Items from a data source

****************************************

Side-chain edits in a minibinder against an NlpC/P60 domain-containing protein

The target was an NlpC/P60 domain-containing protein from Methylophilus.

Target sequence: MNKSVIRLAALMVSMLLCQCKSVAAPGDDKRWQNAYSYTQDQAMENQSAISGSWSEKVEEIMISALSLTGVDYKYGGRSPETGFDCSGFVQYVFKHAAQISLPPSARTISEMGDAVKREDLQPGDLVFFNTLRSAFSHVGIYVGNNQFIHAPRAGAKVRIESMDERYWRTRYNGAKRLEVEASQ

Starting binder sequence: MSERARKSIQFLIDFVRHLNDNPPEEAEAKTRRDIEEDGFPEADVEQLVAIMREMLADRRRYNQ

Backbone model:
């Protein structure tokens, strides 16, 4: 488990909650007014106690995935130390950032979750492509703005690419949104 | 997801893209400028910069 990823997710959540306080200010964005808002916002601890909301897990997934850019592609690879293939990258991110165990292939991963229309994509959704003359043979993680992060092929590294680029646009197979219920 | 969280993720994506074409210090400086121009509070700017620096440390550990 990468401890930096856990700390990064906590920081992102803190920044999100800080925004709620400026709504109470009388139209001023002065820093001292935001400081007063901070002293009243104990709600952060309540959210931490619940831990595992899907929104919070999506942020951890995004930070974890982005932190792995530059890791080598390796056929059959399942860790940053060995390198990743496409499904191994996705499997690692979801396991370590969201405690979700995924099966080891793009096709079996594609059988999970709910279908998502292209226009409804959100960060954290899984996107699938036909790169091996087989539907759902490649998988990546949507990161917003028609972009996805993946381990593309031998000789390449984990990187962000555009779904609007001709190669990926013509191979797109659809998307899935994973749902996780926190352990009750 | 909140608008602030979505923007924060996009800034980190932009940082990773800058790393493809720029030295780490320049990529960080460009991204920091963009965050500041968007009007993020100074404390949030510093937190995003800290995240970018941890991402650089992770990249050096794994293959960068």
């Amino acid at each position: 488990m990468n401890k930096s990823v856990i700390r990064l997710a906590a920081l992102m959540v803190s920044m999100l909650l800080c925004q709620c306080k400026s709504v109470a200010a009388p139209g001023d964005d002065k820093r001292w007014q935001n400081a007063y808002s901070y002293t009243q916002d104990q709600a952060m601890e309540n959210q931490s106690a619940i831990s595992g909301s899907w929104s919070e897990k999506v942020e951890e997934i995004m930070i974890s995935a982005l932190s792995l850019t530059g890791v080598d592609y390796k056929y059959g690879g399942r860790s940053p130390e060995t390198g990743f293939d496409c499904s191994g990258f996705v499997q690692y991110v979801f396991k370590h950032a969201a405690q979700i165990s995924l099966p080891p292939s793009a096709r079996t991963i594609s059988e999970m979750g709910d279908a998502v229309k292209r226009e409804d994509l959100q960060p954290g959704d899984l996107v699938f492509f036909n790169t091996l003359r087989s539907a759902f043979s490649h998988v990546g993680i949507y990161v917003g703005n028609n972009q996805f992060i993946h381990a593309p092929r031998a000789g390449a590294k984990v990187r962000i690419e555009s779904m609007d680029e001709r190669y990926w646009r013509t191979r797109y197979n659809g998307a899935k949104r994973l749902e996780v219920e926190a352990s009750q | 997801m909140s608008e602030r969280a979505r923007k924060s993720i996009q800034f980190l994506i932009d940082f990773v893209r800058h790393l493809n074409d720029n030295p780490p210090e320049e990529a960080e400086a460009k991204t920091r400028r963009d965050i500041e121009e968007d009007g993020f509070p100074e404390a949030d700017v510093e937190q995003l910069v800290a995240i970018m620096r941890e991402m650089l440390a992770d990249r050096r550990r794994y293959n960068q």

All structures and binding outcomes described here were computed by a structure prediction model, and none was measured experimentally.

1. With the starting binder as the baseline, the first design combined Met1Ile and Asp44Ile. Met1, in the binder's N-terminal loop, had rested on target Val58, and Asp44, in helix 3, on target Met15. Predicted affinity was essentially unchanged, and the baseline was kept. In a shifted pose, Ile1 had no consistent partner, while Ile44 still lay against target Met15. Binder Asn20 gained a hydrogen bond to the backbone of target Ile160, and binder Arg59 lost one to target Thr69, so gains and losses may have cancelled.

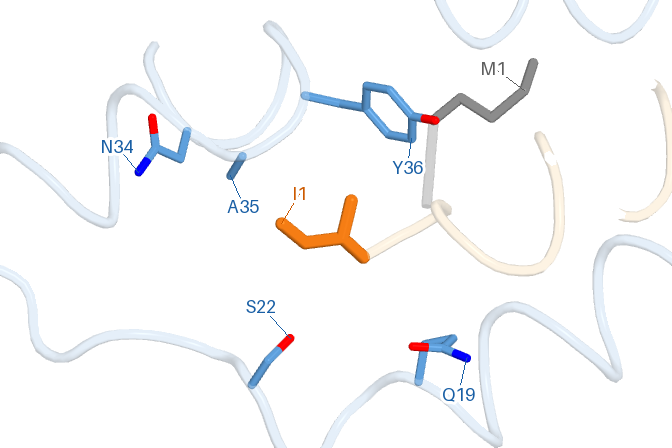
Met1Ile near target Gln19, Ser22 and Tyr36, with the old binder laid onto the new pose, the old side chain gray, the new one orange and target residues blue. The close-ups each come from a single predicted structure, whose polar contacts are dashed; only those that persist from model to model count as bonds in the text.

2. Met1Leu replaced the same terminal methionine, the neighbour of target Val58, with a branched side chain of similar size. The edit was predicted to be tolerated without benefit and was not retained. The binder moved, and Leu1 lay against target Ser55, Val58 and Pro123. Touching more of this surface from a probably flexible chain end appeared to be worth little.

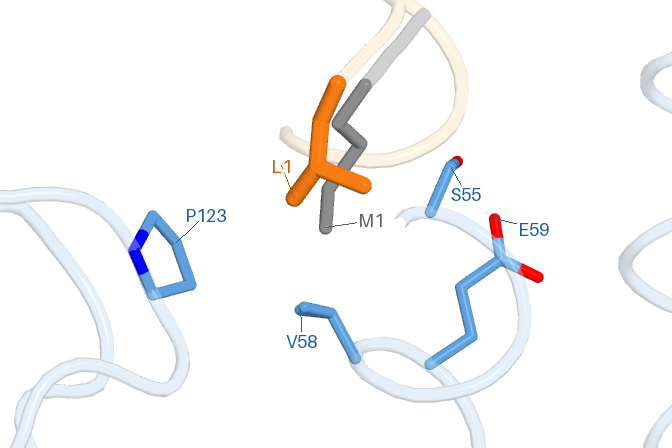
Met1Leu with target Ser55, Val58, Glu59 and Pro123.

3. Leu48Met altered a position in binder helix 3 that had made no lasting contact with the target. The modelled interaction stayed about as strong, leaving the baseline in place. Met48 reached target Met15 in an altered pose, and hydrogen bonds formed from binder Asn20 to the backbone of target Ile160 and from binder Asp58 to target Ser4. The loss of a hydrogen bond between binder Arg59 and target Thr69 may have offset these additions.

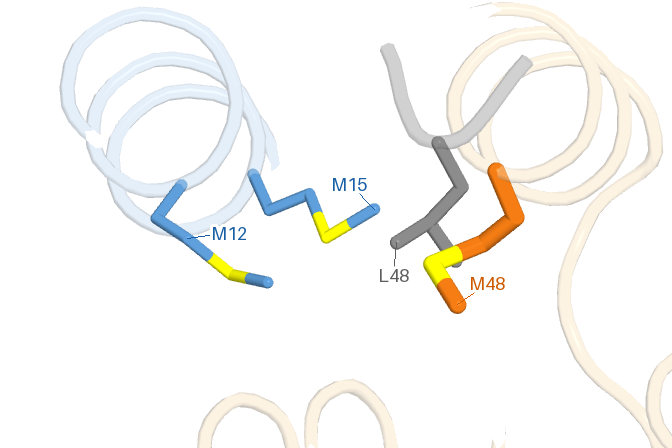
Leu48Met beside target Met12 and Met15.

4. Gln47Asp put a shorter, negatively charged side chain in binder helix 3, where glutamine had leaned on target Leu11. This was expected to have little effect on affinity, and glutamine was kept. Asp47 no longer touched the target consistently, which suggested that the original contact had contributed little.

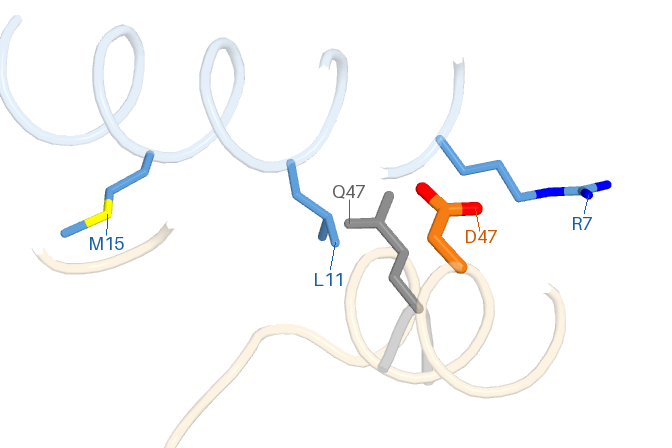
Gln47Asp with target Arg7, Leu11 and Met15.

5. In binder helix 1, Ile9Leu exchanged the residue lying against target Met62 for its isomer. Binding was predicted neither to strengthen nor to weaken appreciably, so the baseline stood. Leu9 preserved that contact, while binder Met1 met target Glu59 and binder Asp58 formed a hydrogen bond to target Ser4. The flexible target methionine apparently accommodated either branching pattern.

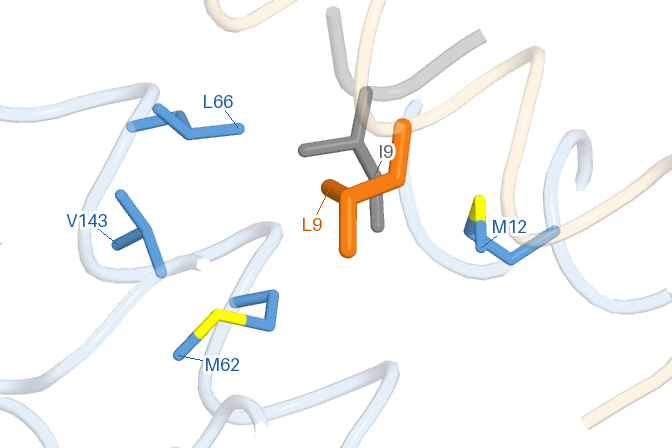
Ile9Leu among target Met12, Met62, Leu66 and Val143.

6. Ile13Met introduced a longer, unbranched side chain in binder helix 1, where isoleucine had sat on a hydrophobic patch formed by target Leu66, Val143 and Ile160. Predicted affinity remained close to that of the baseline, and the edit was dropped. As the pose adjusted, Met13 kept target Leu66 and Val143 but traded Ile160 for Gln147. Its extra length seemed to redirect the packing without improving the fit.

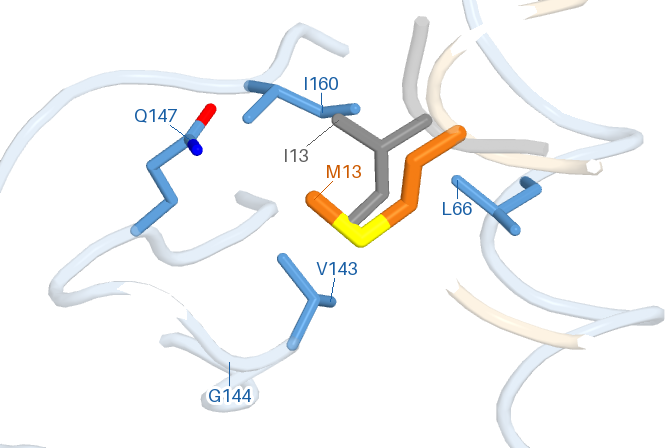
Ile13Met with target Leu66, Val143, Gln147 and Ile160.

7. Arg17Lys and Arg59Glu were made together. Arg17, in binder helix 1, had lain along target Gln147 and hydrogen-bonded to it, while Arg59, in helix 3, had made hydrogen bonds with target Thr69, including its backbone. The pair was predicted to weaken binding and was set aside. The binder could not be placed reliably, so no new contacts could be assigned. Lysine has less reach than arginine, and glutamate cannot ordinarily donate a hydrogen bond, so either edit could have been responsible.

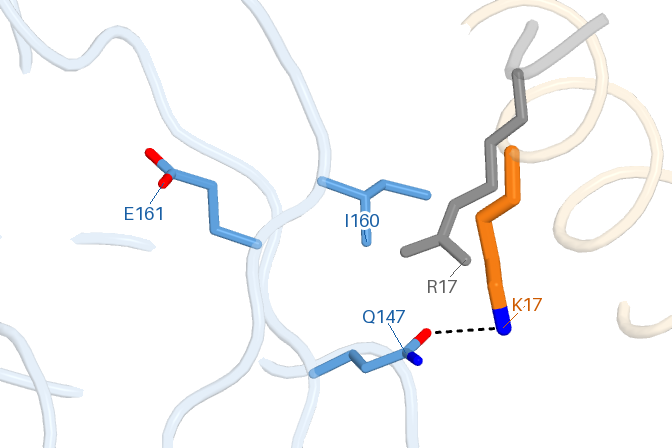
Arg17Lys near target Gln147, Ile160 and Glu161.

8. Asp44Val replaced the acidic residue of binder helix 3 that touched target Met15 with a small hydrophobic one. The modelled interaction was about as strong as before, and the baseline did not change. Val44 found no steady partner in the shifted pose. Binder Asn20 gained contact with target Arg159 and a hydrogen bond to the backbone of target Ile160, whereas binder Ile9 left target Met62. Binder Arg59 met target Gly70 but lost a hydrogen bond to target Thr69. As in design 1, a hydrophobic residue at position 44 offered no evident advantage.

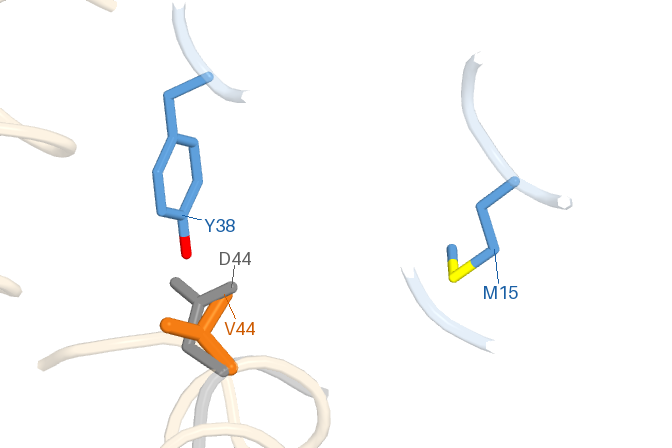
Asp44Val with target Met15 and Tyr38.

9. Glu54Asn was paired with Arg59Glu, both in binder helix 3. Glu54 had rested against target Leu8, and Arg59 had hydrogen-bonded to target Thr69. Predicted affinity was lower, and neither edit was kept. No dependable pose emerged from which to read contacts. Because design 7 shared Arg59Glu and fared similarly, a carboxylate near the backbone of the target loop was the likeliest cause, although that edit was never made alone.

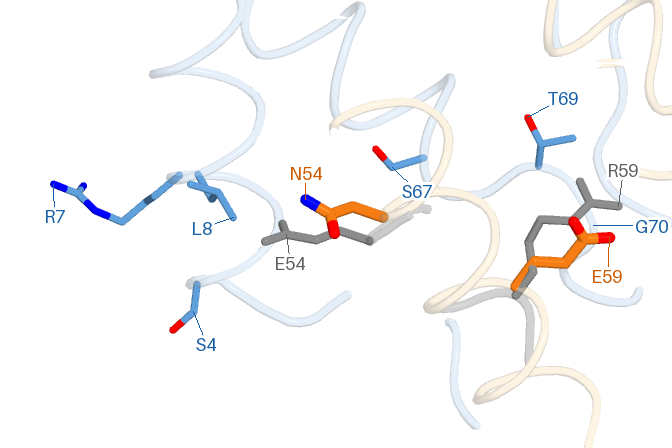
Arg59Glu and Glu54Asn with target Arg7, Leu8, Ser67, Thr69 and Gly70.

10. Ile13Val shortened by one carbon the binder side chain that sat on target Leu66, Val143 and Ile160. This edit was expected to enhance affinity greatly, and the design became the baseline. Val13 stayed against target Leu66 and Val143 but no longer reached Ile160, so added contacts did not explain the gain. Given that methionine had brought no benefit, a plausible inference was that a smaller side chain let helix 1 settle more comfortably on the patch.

****************************************

● What needs to be done
Above are some records. Copy each of their lines that holds the string "weaken".

● Task result
5. In binder helix 1, Ile9Leu exchanged the residue lying against target Met62 for its isomer. Binding was predicted neither to strengthen nor to weaken appreciably, so the baseline stood. Leu9 preserved that contact, while binder Met1 met target Glu59 and binder Asp58 formed a hydrogen bond to target Ser4. The flexible target methionine apparently accommodated either branching pattern.
7. Arg17Lys and Arg59Glu were made together. Arg17, in binder helix 1, had lain along target Gln147 and hydrogen-bonded to it, while Arg59, in helix 3, had made hydrogen bonds with target Thr69, including its backbone. The pair was predicted to weaken binding and was set aside. The binder could not be placed reliably, so no new contacts could be assigned. Lysine has less reach than arginine, and glutamate cannot ordinarily donate a hydrogen bond, so either edit could have been responsible.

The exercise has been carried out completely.